> _Task prompt_:
Which lines below contain the word "from"? Copy each one.
━━━━━ Records for this task
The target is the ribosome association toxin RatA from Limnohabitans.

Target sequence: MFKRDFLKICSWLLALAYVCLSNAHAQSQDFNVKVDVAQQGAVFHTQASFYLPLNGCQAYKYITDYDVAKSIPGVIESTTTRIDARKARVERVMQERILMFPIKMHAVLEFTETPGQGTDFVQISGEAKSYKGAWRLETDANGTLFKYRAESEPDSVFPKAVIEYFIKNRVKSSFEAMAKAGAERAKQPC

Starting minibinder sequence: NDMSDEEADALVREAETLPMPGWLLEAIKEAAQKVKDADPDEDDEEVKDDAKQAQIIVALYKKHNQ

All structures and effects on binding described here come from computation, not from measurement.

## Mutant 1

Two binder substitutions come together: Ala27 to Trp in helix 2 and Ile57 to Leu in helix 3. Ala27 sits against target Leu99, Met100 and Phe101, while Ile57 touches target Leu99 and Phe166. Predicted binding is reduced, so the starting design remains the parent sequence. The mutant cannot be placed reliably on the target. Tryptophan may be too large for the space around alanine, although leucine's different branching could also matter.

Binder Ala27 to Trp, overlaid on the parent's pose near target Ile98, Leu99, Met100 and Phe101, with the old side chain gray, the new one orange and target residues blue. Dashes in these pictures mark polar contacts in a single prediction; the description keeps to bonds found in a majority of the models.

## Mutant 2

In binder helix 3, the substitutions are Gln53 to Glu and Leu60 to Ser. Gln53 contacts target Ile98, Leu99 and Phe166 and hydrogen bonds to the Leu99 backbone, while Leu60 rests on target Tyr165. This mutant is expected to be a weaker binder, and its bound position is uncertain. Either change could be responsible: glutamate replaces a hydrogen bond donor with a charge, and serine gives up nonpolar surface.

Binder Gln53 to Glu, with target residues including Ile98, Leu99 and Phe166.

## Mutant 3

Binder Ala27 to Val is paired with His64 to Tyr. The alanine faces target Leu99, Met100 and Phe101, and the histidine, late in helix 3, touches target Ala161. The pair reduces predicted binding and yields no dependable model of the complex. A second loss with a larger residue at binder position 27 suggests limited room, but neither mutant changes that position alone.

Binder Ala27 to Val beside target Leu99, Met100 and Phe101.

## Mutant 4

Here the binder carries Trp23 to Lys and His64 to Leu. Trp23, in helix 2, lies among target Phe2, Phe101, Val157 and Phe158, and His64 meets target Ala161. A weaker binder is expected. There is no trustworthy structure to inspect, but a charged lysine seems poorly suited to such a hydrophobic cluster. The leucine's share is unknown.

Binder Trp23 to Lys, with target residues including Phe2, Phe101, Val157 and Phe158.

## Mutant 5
━━━━━━━━━━
> _Solution to the problem_:
The target is the ribosome association toxin RatA from Limnohabitans.
All structures and effects on binding described here come from computation, not from measurement.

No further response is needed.